Her name was Kalina Krumova, and she accompanied us throughout the
small hours of the night and into the morning. We eventually discovered
that at 27 years of age, she was the youngest a member of the Bulgarian
parliament. She was a native of the city of Burgas and hurried there from Sofia
to provide any assistance that she could as soon as she had heard about the
terrorist attack. She became known in the Israeli media as the “Angel from
Burgas” and, I hope, she will be invited to Israel as an honored guest so that
the nation can thank her for extending her help to the Israeli casualties and to
those of us in the medical delegation.
After we had examined all of the
casualties, we discovered that most of the injuries ranged from mild to moderate
in degree, and that the three severely wounded casualties had already been
evacuated to tertiary hospitals in the capital city by the quick thinking local
medical team.
AT FIRST, the local hospital staff and management were
understandably suspicious and even a little hostile to what they may have
perceived as an “Israeli takeover.”
However, our focused efforts to
dissuade those suspicions started to pay off, and soon there were more and more
smiles all around. We even had some discussions on the management of a
moderately injured victim, a 20-year-old who was hospitalized in their
ICU.
With dawn, a virtual armada of Red Cross ambulances was waiting at
the entrance of the hospital, ready to move patients to the airport, where, in
perfect timing, two Israel Air Force Hercules airplanes had just
landed. Each of the Israeli wounded was escorted from the hospital room
to the ambulance by a MDA paramedic and asked to which hospital in Israel he/she
wished to be sent after landing.
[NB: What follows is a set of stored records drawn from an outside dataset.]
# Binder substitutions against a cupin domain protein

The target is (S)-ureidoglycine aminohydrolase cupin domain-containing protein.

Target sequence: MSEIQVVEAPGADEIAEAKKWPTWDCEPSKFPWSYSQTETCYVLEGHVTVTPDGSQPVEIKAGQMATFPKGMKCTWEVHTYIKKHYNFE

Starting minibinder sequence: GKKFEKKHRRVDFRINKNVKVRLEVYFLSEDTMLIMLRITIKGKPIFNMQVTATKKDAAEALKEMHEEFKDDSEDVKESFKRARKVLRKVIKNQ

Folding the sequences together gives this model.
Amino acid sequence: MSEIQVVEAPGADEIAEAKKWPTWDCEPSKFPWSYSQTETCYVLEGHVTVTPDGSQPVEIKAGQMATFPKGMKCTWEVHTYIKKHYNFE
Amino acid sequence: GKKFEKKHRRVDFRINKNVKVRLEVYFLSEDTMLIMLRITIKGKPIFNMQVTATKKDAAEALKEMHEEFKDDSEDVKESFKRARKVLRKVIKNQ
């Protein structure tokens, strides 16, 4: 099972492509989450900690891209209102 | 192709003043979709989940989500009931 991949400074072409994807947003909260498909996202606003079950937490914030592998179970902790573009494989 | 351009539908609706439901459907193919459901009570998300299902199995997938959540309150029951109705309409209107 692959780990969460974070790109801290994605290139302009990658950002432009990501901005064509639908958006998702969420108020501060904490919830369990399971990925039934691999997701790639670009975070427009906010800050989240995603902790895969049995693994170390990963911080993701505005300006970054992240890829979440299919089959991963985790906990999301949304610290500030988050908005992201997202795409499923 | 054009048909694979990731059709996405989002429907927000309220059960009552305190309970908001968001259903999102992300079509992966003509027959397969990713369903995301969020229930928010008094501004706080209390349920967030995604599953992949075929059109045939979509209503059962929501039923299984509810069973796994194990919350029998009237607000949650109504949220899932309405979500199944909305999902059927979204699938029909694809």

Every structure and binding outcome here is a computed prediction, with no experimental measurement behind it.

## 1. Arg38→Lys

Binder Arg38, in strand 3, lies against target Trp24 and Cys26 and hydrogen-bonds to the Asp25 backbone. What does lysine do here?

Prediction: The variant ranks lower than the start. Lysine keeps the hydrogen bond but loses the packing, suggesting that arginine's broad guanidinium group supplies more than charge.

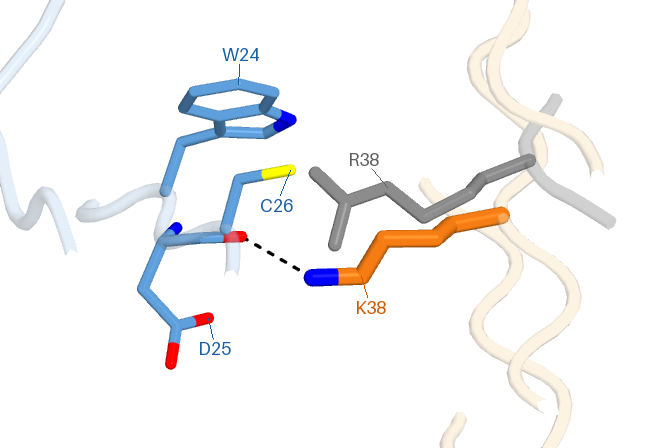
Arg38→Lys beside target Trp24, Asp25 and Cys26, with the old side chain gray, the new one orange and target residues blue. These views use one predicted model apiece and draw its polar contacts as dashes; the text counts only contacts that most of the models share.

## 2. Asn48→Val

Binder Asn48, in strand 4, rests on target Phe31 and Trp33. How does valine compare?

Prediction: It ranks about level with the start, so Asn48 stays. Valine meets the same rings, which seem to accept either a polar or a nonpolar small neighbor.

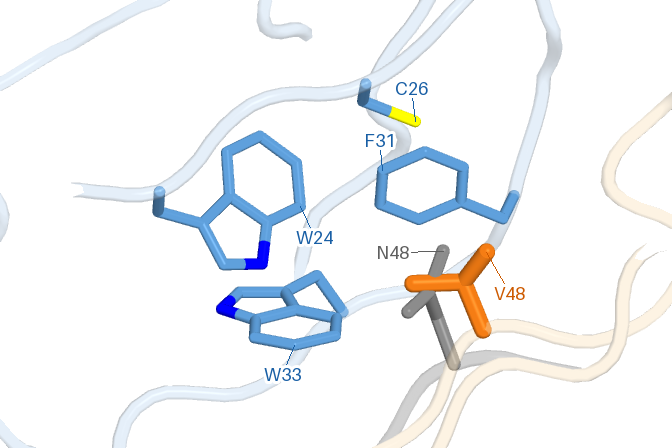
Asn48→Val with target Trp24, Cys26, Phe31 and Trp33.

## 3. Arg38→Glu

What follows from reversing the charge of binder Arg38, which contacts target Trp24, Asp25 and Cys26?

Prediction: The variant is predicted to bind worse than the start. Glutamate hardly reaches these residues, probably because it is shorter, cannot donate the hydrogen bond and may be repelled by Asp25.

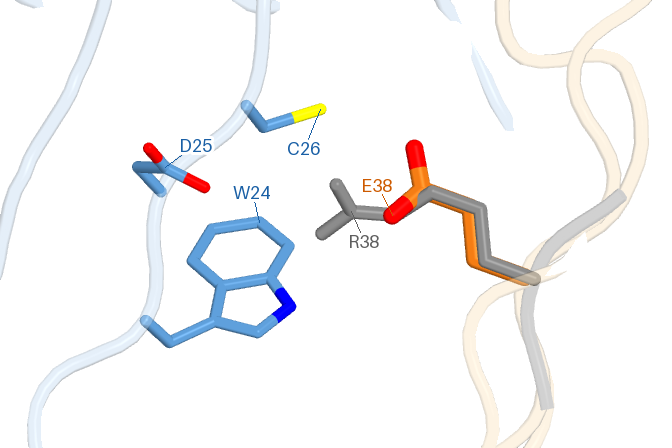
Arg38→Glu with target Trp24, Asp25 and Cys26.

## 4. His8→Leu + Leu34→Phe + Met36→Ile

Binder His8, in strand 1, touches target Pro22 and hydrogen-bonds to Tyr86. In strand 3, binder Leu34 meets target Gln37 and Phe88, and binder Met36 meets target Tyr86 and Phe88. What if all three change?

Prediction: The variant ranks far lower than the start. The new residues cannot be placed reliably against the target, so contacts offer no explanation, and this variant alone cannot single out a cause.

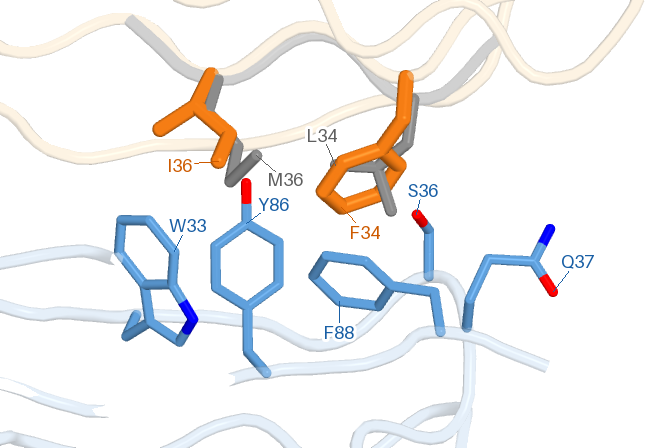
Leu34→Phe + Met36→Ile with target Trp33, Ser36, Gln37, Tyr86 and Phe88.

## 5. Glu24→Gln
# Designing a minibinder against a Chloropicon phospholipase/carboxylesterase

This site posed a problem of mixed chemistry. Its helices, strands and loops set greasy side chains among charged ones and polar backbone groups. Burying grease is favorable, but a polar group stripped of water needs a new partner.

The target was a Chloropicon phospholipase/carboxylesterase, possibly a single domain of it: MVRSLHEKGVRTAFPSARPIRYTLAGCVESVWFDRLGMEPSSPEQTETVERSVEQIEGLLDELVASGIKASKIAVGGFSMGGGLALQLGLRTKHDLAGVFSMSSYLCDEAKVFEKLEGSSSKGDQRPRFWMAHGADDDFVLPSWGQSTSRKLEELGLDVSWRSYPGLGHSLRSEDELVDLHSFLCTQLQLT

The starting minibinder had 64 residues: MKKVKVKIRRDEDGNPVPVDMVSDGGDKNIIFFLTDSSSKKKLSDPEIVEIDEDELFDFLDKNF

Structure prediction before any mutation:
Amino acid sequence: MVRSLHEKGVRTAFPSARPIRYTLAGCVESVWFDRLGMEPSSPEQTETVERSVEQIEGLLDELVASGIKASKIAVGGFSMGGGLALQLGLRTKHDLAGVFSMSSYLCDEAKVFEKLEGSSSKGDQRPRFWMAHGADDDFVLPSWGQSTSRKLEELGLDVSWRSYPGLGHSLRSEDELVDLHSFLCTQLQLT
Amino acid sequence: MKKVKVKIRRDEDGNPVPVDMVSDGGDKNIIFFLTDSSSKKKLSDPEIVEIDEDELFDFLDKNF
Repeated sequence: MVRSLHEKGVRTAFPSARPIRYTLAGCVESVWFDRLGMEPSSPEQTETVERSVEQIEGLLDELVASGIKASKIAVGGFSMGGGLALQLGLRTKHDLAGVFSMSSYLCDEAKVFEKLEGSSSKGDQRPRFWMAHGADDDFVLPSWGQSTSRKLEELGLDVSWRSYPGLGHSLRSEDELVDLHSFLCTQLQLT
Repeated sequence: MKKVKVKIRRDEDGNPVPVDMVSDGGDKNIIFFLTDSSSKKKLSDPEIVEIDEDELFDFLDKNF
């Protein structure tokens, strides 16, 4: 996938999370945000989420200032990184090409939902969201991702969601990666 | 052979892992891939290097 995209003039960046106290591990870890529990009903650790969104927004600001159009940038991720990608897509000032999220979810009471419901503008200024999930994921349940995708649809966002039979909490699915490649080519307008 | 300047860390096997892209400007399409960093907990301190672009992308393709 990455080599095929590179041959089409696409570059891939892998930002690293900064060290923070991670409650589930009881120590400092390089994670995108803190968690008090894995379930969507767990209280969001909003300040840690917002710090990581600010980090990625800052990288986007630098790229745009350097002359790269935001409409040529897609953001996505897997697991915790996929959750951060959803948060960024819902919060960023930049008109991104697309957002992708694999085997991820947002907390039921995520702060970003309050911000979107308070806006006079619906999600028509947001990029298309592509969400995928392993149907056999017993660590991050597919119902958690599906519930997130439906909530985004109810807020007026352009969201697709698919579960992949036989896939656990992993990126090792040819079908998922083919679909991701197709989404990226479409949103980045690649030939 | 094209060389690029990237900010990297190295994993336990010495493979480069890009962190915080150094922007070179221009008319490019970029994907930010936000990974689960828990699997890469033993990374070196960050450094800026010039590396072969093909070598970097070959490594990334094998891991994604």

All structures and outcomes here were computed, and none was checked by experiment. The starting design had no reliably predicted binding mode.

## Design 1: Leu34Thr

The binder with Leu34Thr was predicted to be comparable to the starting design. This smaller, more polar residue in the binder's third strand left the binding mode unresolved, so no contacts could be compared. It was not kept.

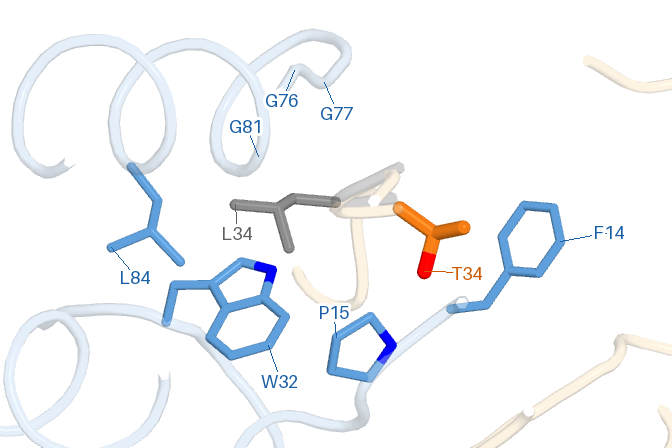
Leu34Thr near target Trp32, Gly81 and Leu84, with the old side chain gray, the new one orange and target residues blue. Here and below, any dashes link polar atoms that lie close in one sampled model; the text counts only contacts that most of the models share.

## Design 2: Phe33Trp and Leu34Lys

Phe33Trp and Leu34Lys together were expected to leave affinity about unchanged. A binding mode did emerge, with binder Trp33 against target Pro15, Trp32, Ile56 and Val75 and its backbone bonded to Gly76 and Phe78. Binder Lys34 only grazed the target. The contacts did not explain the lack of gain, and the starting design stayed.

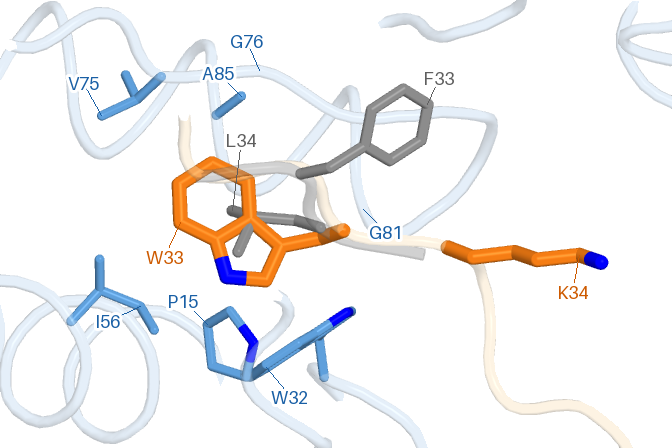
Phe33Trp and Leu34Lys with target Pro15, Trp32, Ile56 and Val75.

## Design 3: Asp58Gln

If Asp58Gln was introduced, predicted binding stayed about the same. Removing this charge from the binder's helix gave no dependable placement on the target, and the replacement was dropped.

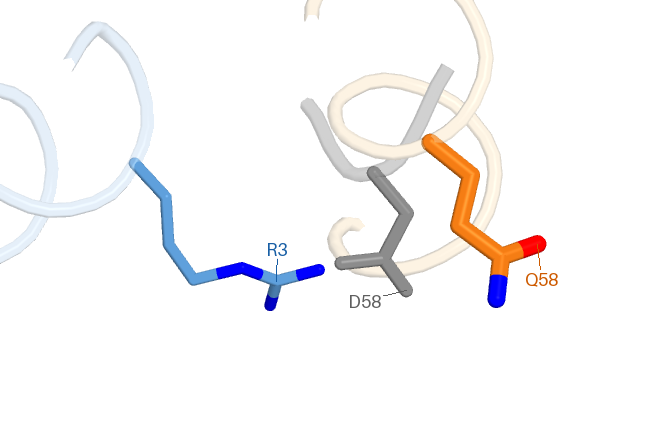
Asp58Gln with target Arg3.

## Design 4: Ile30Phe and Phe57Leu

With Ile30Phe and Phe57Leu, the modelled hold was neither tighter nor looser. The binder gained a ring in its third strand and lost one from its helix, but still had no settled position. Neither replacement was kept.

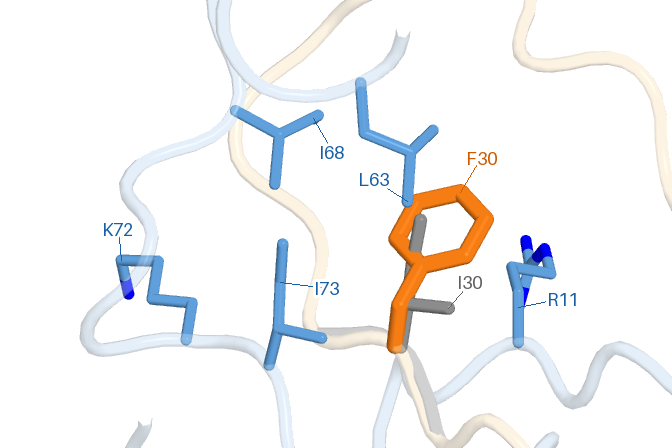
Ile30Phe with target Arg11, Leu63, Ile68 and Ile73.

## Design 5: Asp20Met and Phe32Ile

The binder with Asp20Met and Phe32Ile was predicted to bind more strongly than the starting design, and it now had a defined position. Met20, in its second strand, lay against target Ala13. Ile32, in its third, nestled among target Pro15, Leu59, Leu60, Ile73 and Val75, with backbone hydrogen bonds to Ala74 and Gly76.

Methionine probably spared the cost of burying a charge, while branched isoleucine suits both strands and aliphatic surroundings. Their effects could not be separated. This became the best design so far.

This information was channeled to the MDA
control room in Israel so that an ambulance would be waiting to transport
him/her to the designated hospital upon landing in Israel.
The convoy of
ambulances from the hospital in Sofia to the airport was secured by the police,
and two police motorcycles cleared the traffic en route. Large groups of
Bulgarian citizens lined the roads as if they came to salute the Israelis. It
was later reported that many Bulgarians came to the hospital and offered to
donate blood for the Israeli casualties. We are reminded that Bulgaria was one
of the very few countries that resisted the deportation of Jews during World War
II.
At the airport, the experience on the tarmac was both fascinating and
exciting. The sight of the two enormous airplanes surrounded by the Israel Air
Force’s elite 699 Airborne Rescue And Evacuation Unit teams who were busy with
the admission and boarding of the wounded resounds with a national commitment
that knows no bounds. The Bulgarians who were with us in the security zone of
the airport, among them the young parliament member, were surprised at the
lengths to which the State of Israel will go to aid its citizens hit by
terrorism.
They were clearly amazed, touched and appreciative. Three
hours later, the planes were in the air with 34 wounded Israelis – less than 24
hours from the moment they were injured – and in Israeli hands on their way
home.
Dr. Gabi Barbash, the CEO of the Tel Aviv Sourasky Medical Center,
headed the Israeli medical delegation to Burgas.